■ RECORDS FOR THE TASK
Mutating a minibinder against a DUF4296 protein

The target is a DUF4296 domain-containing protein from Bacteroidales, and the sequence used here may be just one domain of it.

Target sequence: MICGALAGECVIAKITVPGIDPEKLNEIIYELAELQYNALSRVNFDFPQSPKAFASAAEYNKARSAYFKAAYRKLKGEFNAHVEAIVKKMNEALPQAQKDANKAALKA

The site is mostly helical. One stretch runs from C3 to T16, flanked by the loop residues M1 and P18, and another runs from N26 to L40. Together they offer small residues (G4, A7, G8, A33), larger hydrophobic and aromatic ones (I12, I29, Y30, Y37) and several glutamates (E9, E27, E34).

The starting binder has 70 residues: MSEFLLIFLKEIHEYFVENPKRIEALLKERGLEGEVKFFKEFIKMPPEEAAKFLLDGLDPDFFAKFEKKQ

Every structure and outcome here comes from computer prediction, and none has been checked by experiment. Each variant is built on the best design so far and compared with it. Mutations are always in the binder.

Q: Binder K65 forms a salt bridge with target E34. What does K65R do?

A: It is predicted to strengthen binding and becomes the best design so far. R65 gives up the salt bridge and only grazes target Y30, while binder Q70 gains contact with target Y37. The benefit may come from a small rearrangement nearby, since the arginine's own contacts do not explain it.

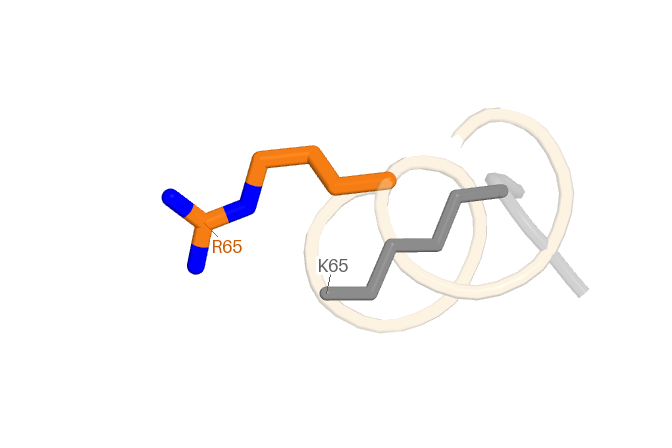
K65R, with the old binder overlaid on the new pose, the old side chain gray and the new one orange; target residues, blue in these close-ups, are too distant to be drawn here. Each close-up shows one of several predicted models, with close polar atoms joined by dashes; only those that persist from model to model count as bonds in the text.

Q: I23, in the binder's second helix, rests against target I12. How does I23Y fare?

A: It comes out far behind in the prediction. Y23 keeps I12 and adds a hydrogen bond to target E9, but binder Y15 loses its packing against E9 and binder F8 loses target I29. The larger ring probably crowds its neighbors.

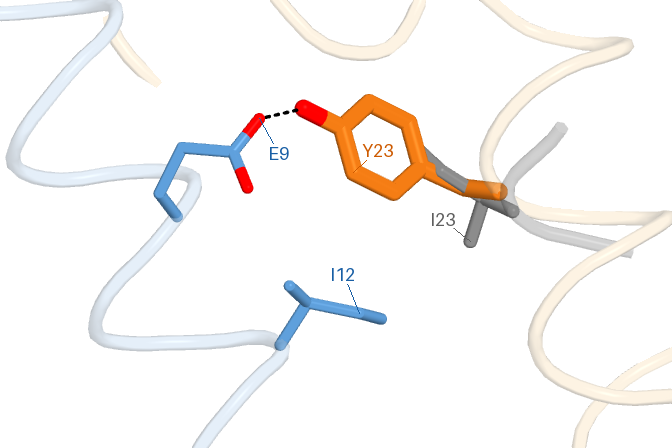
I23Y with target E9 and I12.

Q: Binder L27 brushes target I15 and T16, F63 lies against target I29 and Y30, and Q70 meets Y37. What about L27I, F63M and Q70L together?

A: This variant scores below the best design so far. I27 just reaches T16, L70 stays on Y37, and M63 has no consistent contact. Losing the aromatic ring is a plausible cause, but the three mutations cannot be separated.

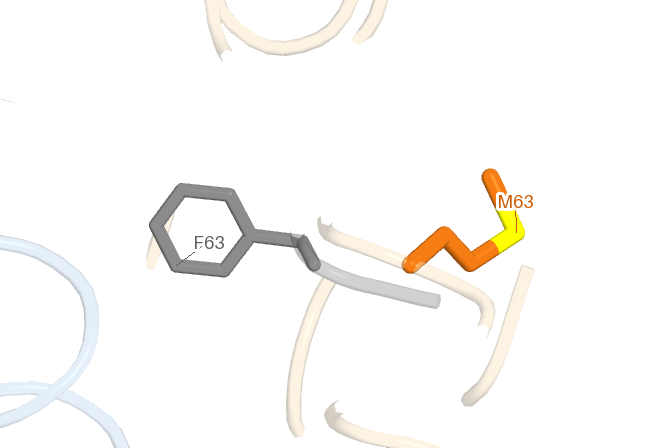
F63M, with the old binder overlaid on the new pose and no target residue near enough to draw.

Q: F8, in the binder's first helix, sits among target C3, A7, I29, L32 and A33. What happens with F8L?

■ INSTRUCTIONS FOR THE TASK
What you return from the records above should be exactly everything from the line with "A: It is predicted" down to the line with "Q: I23, in the", both kept, and no pictures.

■ TASK RESPONSE
A: It is predicted to strengthen binding and becomes the best design so far. R65 gives up the salt bridge and only grazes target Y30, while binder Q70 gains contact with target Y37. The benefit may come from a small rearrangement nearby, since the arginine's own contacts do not explain it.

K65R, with the old binder overlaid on the new pose, the old side chain gray and the new one orange; target residues, blue in these close-ups, are too distant to be drawn here. Each close-up shows one of several predicted models, with close polar atoms joined by dashes; only those that persist from model to model count as bonds in the text.

Q: I23, in the binder's second helix, rests against target I12. How does I23Y fare?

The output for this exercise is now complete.